Certainly, amnesty, as a mechanism of official forgetting, is not to be trifled with, or given on a whim. The State, acting in behalf of the people, offers to forgive and forget in exchange for a clear admission of guilt and a plea for clemency. Payment or restoration of what had been stolen or left unpaid is also often demanded.
Part of the reason our transition from the Marcos dictatorship has been marred by recurrent crises is the fact that there has been no clear reckoning of the nation’s experience under martial law. Marcos and his cronies fled the country in the wake of the 1986 Edsa uprising. Despite the testimonies of some cronies who voluntarily returned some Marcos properties, the prosecution of the cases against Marcos in our courts became a protracted process that was never satisfactorily concluded. As these cases languished in our judicial system, many original documents were lost (probably stolen), witnesses disappeared, and every passing year only made it harder to secure a conviction. With the consent of Swiss banks, some of the stolen money was recovered, but much more was successfully stashed away in offshore accounts.

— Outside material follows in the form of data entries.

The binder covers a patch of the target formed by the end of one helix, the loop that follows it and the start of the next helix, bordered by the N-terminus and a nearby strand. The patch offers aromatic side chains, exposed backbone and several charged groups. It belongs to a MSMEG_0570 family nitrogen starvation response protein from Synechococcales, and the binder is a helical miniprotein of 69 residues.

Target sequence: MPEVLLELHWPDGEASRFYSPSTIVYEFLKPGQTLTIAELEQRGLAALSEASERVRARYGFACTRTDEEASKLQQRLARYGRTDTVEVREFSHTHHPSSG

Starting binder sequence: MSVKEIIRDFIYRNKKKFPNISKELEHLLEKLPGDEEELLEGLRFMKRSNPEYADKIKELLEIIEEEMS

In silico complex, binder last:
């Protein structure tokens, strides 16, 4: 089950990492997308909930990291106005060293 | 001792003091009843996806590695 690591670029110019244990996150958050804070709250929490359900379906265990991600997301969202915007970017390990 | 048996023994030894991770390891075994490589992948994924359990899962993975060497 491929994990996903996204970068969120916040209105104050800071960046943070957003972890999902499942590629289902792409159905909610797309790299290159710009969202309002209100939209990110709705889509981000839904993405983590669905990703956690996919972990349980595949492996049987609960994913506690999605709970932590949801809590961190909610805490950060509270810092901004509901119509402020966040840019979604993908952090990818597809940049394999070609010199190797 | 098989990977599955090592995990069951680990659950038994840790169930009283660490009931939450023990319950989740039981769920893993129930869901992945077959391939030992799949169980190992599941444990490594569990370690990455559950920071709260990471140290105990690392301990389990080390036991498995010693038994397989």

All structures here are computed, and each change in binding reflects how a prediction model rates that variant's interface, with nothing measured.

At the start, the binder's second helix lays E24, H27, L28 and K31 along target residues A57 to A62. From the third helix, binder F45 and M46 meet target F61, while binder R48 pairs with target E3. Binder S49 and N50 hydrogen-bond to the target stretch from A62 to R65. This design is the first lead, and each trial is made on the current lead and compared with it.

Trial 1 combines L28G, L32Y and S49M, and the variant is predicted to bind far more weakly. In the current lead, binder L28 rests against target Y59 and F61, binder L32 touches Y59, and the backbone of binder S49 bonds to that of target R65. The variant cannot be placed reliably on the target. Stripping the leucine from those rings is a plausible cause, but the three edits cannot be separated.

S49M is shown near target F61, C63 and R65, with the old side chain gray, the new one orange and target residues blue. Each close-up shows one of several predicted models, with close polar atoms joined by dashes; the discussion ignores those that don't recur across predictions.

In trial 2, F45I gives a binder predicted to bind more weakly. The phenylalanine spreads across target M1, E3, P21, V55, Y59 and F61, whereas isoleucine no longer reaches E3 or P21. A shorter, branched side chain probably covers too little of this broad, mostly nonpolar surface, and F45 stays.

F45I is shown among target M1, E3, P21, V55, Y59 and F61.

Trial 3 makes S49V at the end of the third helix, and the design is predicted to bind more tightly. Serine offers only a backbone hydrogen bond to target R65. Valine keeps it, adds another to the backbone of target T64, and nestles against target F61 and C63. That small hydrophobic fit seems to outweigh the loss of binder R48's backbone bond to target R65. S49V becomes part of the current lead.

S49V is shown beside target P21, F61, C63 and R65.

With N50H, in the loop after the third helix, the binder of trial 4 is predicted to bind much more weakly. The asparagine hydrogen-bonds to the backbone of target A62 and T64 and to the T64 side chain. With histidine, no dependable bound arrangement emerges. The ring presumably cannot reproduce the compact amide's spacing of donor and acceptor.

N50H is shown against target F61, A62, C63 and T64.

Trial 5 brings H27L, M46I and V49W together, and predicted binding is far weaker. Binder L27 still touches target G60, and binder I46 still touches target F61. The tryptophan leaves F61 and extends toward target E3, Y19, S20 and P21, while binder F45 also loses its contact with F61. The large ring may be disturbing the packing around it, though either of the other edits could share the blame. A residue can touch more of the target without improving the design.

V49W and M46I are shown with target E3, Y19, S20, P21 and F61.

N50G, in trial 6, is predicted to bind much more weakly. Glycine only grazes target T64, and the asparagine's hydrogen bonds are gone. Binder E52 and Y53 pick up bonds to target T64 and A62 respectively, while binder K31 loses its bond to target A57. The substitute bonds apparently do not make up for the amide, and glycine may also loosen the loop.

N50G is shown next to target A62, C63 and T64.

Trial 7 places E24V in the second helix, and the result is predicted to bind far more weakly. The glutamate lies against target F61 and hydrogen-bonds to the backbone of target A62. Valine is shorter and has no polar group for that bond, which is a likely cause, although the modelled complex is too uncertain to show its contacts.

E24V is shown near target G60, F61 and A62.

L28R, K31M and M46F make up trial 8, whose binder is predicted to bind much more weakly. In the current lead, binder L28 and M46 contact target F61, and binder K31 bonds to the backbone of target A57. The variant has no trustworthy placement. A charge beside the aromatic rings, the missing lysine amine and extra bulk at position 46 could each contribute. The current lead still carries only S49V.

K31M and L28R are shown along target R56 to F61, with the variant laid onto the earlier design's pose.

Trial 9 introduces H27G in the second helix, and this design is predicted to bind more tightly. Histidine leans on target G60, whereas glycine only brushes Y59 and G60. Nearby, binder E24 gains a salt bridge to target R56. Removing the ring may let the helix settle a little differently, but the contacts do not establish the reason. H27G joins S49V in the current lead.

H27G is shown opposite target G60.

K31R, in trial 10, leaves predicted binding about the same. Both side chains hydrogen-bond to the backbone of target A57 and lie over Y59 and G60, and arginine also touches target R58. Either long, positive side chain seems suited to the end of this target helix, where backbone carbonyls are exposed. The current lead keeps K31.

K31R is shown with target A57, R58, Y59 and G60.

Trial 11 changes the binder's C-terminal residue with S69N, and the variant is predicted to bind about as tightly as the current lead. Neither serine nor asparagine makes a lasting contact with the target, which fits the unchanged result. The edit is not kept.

Marcos never admitted culpability for the crimes committed by his regime, never apologized to the nation or begged for forgiveness. Soon after his death in Hawaii, his family was allowed to bring back his remains in the name of national reconciliation. A forgetful and forgiving electorate later voted his heirs to public office, as though they were merely being restored to their birthright.
No administration was audacious enough to initiate a formal process in accordance with a vision of justice and national reconciliation. The promise of amnesty would have encouraged the deposed regime’s leaders to come forward and confess their crimes. It would have helped heal the nation’s wounds and made our politics less divisive.